▶ **INSTRUCTIONS FOR THE TASK**:
Filter the records below and copy every line containing the word "repulsion".

•••••

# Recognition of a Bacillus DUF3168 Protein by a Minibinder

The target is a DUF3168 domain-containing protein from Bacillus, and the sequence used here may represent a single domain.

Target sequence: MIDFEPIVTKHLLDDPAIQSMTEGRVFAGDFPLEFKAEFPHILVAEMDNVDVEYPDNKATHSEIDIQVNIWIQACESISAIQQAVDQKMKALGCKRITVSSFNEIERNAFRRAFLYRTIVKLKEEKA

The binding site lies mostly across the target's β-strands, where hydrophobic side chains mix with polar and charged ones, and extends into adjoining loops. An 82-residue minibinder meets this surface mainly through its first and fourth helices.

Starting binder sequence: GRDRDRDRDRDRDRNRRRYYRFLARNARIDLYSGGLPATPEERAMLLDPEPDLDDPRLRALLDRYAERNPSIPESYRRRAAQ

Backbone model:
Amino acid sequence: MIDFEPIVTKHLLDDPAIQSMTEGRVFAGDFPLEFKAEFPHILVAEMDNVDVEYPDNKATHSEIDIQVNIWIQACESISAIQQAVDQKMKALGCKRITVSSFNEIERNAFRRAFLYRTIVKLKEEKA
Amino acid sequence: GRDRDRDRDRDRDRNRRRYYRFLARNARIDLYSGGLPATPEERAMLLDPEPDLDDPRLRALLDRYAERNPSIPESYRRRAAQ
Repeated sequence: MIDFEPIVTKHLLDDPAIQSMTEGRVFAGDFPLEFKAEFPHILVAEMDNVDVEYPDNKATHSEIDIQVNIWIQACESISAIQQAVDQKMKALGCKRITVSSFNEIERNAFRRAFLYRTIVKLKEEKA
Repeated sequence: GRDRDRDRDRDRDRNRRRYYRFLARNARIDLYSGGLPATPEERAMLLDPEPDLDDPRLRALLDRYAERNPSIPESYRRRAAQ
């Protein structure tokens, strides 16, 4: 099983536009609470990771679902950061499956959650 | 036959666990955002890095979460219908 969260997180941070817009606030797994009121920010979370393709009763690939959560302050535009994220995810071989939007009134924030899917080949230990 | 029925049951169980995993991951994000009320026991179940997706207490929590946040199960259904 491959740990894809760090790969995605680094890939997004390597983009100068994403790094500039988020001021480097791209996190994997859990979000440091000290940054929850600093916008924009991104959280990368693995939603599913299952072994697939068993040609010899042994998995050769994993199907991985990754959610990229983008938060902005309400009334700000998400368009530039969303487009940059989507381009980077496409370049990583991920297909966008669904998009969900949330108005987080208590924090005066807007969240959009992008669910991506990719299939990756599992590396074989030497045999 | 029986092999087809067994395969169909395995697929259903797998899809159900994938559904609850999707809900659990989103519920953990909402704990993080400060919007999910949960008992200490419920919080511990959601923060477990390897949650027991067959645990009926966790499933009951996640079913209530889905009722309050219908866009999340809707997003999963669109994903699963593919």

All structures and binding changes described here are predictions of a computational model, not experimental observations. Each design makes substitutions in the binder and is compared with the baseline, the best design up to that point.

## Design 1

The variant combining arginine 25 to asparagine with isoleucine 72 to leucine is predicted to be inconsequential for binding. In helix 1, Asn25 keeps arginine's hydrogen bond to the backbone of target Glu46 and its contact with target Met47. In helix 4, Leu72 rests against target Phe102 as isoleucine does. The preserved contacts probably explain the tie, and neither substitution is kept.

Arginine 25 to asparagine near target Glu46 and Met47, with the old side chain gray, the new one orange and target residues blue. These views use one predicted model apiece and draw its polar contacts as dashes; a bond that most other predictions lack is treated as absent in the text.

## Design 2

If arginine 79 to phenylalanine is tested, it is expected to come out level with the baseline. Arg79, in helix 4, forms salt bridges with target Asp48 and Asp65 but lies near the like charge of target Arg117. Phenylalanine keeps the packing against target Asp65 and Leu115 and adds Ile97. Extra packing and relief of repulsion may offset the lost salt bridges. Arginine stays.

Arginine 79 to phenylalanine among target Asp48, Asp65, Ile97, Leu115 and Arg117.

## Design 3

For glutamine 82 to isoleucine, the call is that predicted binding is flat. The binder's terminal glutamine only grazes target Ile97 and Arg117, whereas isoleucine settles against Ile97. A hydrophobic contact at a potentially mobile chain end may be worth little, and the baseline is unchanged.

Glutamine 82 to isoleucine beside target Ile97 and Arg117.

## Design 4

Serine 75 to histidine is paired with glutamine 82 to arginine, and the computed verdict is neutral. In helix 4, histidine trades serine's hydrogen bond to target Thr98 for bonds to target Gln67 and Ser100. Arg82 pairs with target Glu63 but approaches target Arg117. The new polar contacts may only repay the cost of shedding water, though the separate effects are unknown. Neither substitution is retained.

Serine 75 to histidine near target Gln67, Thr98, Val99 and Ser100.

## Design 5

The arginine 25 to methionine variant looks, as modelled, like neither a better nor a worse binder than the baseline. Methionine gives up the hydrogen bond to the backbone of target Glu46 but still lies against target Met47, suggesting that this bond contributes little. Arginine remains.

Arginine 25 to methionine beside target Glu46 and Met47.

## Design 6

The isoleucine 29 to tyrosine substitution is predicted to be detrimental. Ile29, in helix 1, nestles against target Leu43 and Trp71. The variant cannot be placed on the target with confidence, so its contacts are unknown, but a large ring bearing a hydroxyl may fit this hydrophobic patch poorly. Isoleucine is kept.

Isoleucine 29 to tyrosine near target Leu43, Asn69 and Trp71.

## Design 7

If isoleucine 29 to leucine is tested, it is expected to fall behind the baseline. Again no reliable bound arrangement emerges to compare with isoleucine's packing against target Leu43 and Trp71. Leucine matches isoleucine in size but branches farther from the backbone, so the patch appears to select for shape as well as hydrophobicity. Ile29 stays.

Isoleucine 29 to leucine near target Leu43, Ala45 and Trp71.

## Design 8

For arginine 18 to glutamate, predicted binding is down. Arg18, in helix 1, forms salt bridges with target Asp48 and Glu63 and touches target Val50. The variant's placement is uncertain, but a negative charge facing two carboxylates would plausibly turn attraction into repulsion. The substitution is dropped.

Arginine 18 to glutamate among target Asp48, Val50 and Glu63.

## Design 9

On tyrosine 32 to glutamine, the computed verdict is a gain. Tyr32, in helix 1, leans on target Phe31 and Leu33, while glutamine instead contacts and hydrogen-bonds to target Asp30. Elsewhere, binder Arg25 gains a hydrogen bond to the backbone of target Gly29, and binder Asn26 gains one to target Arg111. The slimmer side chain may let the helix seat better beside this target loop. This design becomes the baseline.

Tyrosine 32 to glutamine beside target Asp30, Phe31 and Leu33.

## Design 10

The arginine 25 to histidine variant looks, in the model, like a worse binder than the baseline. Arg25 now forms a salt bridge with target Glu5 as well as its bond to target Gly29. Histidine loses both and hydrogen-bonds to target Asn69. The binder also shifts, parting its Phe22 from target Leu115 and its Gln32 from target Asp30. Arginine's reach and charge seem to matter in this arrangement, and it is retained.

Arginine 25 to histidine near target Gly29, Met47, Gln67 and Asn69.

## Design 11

•••••

▶ **OUTPUT**:
If arginine 79 to phenylalanine is tested, it is expected to come out level with the baseline. Arg79, in helix 4, forms salt bridges with target Asp48 and Asp65 but lies near the like charge of target Arg117. Phenylalanine keeps the packing against target Asp65 and Leu115 and adds Ile97. Extra packing and relief of repulsion may offset the lost salt bridges. Arginine stays.
For arginine 18 to glutamate, predicted binding is down. Arg18, in helix 1, forms salt bridges with target Asp48 and Glu63 and touches target Val50. The variant's placement is uncertain, but a negative charge facing two carboxylates would plausibly turn attraction into repulsion. The substitution is dropped.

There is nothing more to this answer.